#### PROVIDED DATA

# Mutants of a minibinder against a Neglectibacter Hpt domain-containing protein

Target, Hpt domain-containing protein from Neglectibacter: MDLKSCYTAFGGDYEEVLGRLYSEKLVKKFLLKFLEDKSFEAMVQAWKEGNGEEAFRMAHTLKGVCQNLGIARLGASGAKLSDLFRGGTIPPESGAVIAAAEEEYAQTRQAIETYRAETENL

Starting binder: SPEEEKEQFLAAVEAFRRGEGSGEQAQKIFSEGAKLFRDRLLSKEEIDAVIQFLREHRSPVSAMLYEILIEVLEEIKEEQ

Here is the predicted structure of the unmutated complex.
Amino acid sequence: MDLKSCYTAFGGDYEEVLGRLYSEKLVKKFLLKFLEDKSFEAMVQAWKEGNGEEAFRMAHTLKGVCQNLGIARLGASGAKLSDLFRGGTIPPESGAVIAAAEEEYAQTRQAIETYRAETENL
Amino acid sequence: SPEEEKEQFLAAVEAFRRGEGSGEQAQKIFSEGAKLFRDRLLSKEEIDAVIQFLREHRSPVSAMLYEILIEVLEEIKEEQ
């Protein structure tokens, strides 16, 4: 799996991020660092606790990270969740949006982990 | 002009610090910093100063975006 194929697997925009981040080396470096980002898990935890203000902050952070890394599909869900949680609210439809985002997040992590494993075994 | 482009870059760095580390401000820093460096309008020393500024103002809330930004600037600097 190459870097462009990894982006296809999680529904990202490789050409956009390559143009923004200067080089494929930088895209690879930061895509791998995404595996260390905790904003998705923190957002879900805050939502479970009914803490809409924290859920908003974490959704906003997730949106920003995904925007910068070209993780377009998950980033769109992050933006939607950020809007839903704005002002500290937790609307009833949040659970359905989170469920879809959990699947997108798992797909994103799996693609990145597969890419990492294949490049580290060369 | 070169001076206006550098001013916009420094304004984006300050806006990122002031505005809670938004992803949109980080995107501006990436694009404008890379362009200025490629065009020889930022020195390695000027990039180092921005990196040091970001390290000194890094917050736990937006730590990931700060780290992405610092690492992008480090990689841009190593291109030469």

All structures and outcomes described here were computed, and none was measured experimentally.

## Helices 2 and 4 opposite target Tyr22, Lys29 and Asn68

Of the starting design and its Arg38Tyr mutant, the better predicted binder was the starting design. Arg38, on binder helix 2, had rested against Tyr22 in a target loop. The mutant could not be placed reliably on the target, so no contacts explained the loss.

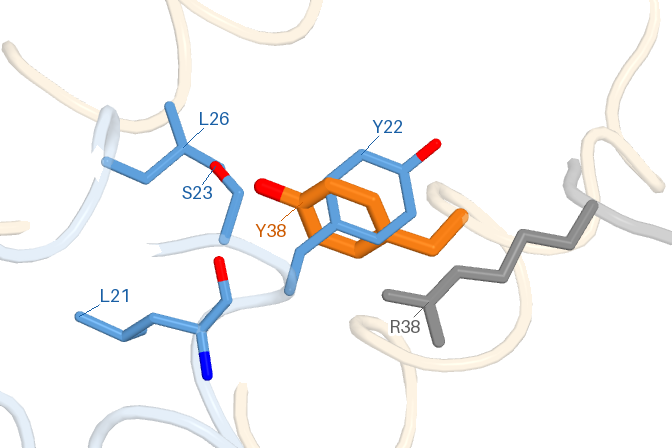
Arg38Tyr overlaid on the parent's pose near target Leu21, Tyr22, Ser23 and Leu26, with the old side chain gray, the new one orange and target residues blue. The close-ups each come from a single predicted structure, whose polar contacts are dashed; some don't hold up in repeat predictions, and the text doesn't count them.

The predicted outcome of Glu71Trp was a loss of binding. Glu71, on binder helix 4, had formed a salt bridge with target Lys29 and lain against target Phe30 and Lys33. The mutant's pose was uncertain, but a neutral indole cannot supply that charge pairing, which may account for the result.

########

» **HOW TO COMPLETE THIS TASK**
Show every line of the listing in which the string "predicted" can be found.

» **TASK RESPONSE**
Here is the predicted structure of the unmutated complex.
Of the starting design and its Arg38Tyr mutant, the better predicted binder was the starting design. Arg38, on binder helix 2, had rested against Tyr22 in a target loop. The mutant could not be placed reliably on the target, so no contacts explained the loss.
Arg38Tyr overlaid on the parent's pose near target Leu21, Tyr22, Ser23 and Leu26, with the old side chain gray, the new one orange and target residues blue. The close-ups each come from a single predicted structure, whose polar contacts are dashed; some don't hold up in repeat predictions, and the text doesn't count them.
The predicted outcome of Glu71Trp was a loss of binding. Glu71, on binder helix 4, had formed a salt bridge with target Lys29 and lain against target Phe30 and Lys33. The mutant's pose was uncertain, but a neutral indole cannot supply that charge pairing, which may account for the result.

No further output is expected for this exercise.